Muchos otros actos a través de su larga vida debieron denotar y connotar en Dulce María Loynaz lo que ella nunca se privó de ocultar: su verdadera posición dentro de las clases sociales. La aristocracia ha sido siempre, desde que se formó en la historia humana, la clase más alejada de los humildes, no hablemos ya de un proletariado ni de una ideología comunista, que representó para ella no una mera disidencia política, sino la mayor herejía que podía asaltar su espíritu: la muerte del mundo en que ella se había obstinado en vivir, un mundo extinto en realidad ya extinto desde hacía décadas, pero que para ella fue definitivamente cadáver en enero de 1959. ¿Se podía esperar de esta mujer no ya que apoyara el proceso revolucionario, sino siquiera que alcanzara a comprenderlo? Por supuesto que una respuesta afirmativa constituye una prueba de incapacidad supina para comprender la naturaleza humana. Pero hay una pregunta todavía más polémica, puesto que su esencia resulta casi inasible y mucho más ambigua: ¿se podía esperar de Dulce María Loynaz que escribiera una novela realista, una novela de la tierra, una novela del boom latinoamericano?
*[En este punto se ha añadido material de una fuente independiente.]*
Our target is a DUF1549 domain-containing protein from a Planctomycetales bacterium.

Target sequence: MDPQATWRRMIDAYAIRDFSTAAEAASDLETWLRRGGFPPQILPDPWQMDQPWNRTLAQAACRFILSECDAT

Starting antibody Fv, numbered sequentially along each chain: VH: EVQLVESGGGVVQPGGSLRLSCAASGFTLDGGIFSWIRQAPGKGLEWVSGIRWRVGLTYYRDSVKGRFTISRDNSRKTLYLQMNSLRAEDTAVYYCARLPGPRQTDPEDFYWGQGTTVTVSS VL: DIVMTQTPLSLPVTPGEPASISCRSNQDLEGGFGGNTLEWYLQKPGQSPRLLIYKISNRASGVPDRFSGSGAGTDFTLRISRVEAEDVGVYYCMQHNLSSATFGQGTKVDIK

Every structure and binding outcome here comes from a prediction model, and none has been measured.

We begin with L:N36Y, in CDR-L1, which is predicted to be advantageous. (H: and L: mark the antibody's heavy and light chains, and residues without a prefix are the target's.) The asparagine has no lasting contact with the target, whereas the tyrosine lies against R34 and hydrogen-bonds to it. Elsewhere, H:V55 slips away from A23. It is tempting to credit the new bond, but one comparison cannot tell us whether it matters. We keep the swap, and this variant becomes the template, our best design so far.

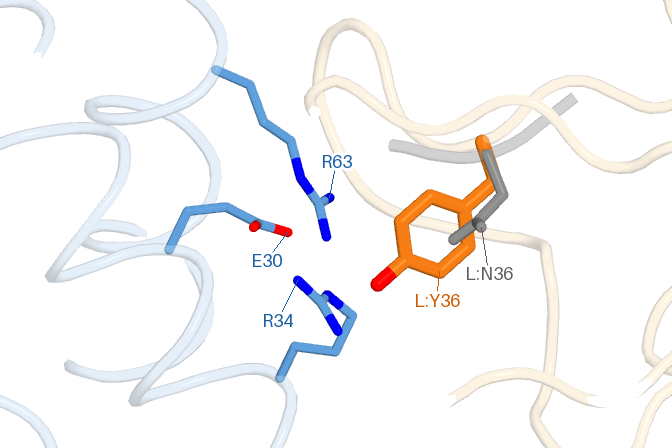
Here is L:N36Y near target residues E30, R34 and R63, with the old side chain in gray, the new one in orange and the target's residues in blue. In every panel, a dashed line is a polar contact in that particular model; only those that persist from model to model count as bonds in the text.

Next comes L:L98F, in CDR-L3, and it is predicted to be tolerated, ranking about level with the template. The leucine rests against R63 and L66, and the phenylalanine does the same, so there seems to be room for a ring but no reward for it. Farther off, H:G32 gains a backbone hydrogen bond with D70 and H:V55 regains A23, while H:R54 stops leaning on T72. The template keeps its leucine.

[i] Dulce María Loynaz, una mitad en la sombra. Antón Arruffat
[ii] (Alejandro González Acosta http://otrolunes.com/58/este-lunes/notas-sobre-la-nobleza-titulada-cubana-y-otras-afinidades-parte-i/)
[iii] He visto un estimado de más de noventa casas de alquiler y dos millones de pesos oro.
[iv] Revista Surco Sur de Arte y Literatura https://digitalcommons.usf.edu/surcosur/vol8/iss11/8/ volumen 8 2018
[v] José Manuel Carbonell y Rivero (Alquízar, 3 de julio de 1880 – La Habana, 20 de marzo de 1968) fue un revolucionario, orador, diplomático, poeta, ensayista, historiador, presidente de la Academia de Artes y Letras, miembro de corporaciones varias, y abogado cubano. Se consideraba un discípulo de José Martí. En 1910, fue delegado de Cuba ante la Cuarta Conferencia Panamericana que tuvo lugar en Buenos Aires; en 1911 fue delegado de Cuba en la coronación del Rey Jorge V. Fue presidente de la Sección de Literatura de la Academia Nacional de Artes y Ciencias; presidente de Sociedad Geográfica de Cuba; recopilador de las obras de Jesús Castellanos y Enrique Hernández Miyares.